Roscam Abbing said officials from the European Commission's justice and interior affairs departments would contact their counterparts across the EU to assess the truth of the report in Wednesday's editions of The Washington Post.

"We have to find out what is exactly happening," Roscam Abbing said. "We have all heard about this."

He said such prisons could violate EU human rights laws and other European human rights conventions. The commission is responsible for ensuring that EU rules are followed.

"As far as the treatment of prisoners is concerned ... it is clear that all 25 member states having signed up to European Convention on Human Rights, and to the International Convention Against Torture, are due to respect and fully implement the obligations deriving from those treaties," Roscam Abbing told reporters.

He cautioned, however, that the EU head office could not take action against member states if they violated human rights codes.

Longtime concerns
The International Committee of the Red Cross said Thursday that it asked the United States about the report, and to let a representative visit any prisoners if the facility exists.

"We have asked the U.S. authorities to inform us about the detention of these persons, and to give access to ICRC delegates to persons held in undisclosed places of detention," said Antonella Notari, the ICRC's chief spokeswoman. "We think this would be a coherent continuation of our current detention work in U.S. places of detention."

The ICRC, which has had exclusive rights to visit terror suspects detained at a U.S. military base in Guantanamo Bay, Cuba, and elsewhere, has long been concerned about reports that U.S. officials were hiding some detainees from ICRC delegates.

Separately, Europe's top human rights organization, the Council of Europe, said it too would investigate whether the claims were true.

On Wednesday, U.S. National Security Adviser Stephen Hadley would not confirm or deny the existence of a secret, Soviet-era compound in Eastern Europe as described by the Post. The story said the facility was part of a covert prison system set up nearly four years ago that at various times has included sites in eight countries, some of them EU member states.

But Hadley said President Bush's directive banning the torture of terror suspects applies to all prisoners _ even if held in a secret prison.

The story quoted current and former intelligence officials and diplomats.

U.N. not yet involved
Matjaz Gruden, spokesman for Council of Europe chairman Terry Davis, said secret detentions are a breach of the European Convention on Human Rights.

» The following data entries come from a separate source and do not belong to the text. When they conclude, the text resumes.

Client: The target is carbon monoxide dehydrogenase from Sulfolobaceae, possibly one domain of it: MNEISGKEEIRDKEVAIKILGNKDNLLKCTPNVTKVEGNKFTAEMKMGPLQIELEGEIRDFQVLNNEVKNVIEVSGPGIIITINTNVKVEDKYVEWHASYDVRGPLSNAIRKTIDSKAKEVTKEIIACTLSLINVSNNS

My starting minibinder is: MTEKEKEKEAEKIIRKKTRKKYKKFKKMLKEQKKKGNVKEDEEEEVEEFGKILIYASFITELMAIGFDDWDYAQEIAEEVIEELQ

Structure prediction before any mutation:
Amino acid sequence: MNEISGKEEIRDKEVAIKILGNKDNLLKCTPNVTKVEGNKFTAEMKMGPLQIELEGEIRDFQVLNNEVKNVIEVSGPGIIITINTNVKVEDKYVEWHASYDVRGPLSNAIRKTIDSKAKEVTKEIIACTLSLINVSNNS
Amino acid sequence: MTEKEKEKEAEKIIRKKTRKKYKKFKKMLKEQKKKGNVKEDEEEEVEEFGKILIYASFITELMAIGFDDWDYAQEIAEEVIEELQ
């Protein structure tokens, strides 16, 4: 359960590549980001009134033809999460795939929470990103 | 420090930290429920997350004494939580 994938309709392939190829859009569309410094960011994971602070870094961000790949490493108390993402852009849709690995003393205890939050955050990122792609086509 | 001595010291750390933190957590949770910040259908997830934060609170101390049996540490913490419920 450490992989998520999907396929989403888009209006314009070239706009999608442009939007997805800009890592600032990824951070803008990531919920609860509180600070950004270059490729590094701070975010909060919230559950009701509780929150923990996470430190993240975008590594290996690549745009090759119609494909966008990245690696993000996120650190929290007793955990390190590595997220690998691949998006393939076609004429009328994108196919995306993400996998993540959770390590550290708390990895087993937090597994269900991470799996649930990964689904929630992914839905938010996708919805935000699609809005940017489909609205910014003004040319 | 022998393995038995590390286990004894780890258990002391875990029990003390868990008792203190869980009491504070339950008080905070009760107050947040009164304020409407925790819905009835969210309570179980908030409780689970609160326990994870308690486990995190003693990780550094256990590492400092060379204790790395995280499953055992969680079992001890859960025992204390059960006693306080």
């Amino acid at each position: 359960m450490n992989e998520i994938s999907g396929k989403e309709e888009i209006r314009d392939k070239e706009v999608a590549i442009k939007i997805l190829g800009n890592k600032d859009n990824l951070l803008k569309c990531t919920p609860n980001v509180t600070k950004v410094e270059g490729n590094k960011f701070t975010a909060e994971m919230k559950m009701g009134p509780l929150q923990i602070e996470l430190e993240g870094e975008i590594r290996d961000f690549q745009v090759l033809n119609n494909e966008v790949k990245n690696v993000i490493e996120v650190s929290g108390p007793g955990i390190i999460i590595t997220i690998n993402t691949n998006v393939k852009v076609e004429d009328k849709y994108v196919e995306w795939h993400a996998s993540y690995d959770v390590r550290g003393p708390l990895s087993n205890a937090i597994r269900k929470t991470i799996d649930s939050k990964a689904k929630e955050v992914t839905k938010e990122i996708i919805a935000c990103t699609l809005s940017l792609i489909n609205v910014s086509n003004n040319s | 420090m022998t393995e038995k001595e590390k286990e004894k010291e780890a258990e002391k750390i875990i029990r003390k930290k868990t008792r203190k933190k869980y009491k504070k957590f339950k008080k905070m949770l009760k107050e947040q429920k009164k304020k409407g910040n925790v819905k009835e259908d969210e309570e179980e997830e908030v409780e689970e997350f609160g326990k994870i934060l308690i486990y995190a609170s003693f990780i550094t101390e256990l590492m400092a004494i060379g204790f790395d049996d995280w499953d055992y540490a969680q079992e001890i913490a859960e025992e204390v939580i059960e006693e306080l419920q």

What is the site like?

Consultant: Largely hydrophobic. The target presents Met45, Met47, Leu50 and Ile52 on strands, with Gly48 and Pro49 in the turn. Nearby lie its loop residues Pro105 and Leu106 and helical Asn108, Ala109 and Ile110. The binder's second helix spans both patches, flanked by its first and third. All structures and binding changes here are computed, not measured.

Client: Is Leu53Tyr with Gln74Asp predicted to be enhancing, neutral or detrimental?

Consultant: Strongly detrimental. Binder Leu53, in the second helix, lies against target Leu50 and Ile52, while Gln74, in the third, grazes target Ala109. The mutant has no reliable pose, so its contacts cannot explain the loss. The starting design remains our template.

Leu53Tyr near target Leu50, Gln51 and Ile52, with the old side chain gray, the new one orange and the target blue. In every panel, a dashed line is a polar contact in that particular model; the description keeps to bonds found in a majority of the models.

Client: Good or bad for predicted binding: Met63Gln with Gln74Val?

The treaty is binding on the council's 46 members, many of which belong to the EU.

In September, the council sent a representative to the United States to urge the American government to cease the practice.

"If this was indeed happening on our territory, it would be a violation of Europe's human rights treaty," Gruden said.

The U.N. special investigator on torture, Manfred Nowak, said he had "not received any direct allegation or indirect information concerning any CIA place of detention in Eastern Europe _ in other parts of the world, but not in Eastern Europe."

Speaking by telephone from Austria, Nowak said he was "not investigating this now." He added, however, that U.N. investigators still were seeking "access to all places of detention of suspected terrorists held by the U.S. authorities outside its territory."